The other constants used for simulating SMC of the slow subsystem are \(\rho _{1}=10\), \(\rho _{2}=10\). These parameter values are chosen by trial and error to maintain a good tracking performance and low control input. Figure 2 shows the joint trajectory tracking of links. It is seen that manipulator track the desired trajectories properly within a small time of \(2\,s\) for both the links. The obtained two modes of each link are shown in Fig. 3. The tip deflection in Fig. 4 is the combination of the modes with its mode shapes. It is seen in Fig. 4 that the tip deflection of the first link and the second link is suppressed within 0.05mm and 0.005mm, respectively. The proposed sliding surfaces for the slow subsystem are shown in Fig. 5. Figures 6 and 7 show the proposed control inputs for the slow subsystem dynamics and fast subsystem dynamics, respectively. The composite control inputs which is the combination of slow and fast subsystems control inputs are shown in Fig. 8. It is apparent from the Fig. 8 that the maximum torque requirement for the first link and second link are in bound of \([-35,10]\)Nm and \([-15,1]\)Nm, respectively.

6 Conclusions

The dynamics of a TLFM is obtained using assumed modes method and separated into slow and fast subsystems describing the rigid and flexible dynamics using singular perturbation technique in this chapter. A composite control for tracking the desired trajectories and tip deflection suppression is proposed for a two-link flexible manipulator.
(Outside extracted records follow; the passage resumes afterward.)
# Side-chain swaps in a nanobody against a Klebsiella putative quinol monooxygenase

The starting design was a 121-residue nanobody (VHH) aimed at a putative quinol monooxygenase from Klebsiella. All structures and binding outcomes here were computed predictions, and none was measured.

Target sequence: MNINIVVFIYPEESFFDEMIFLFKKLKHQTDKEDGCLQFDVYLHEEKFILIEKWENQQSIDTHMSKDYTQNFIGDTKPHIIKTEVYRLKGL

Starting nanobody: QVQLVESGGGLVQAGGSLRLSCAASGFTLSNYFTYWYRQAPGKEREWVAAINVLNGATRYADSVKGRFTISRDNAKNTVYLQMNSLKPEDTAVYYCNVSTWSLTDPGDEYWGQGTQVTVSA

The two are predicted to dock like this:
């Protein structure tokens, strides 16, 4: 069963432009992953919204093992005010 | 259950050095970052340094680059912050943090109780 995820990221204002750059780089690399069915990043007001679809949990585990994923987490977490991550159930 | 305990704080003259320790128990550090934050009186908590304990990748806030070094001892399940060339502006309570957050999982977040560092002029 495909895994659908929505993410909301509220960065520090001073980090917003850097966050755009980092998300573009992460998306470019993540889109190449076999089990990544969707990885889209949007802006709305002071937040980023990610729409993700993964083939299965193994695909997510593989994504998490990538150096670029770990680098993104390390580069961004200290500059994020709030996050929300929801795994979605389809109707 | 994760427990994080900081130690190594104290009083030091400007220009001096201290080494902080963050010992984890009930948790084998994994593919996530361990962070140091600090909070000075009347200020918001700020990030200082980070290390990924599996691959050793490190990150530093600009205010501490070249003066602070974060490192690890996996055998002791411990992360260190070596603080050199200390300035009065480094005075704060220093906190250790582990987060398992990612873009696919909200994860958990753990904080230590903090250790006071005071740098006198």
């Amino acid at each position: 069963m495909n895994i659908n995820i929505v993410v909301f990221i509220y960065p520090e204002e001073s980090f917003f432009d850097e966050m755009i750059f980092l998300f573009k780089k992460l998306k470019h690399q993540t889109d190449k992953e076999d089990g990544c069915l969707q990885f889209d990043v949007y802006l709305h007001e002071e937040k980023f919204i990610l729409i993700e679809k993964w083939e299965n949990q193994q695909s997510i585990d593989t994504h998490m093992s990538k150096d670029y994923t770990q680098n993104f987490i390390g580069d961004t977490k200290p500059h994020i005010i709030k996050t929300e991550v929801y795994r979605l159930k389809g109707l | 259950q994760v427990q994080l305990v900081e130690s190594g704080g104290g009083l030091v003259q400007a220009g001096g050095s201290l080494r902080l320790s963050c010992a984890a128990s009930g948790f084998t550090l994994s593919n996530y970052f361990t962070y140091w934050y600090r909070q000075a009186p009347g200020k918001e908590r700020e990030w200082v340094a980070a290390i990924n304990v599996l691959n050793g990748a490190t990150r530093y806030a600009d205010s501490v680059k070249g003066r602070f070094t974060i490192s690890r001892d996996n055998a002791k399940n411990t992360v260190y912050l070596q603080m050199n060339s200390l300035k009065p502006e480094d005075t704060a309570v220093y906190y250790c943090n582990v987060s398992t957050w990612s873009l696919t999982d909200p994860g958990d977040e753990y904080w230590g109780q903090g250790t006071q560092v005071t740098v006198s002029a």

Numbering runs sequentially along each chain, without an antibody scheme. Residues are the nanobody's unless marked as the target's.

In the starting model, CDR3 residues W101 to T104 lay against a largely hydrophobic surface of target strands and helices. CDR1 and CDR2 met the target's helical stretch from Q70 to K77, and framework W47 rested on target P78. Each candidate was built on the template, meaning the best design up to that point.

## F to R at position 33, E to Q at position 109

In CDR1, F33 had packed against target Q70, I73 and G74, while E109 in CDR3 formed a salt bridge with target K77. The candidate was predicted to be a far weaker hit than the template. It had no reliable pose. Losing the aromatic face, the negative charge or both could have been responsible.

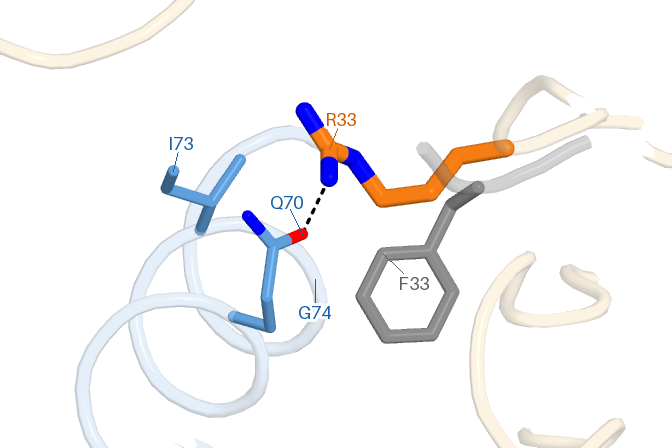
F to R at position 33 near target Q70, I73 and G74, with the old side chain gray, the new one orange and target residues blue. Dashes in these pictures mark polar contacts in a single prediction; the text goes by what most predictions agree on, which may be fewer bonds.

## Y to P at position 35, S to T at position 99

A linear matrix inequality based sliding mode control is designed for tracking the control problem of slow subsystem in order to remove the uncertainties due to nonlinear structure. In addition, a linear matrix inequality based state feedback control is designed for regulating the control problem of fast subsystem. The effectiveness of the proposed control technique is validated in simulation environment in the presence of an external disturbance. Simulation results reflect that the objectives of the chapter are successfully achieved.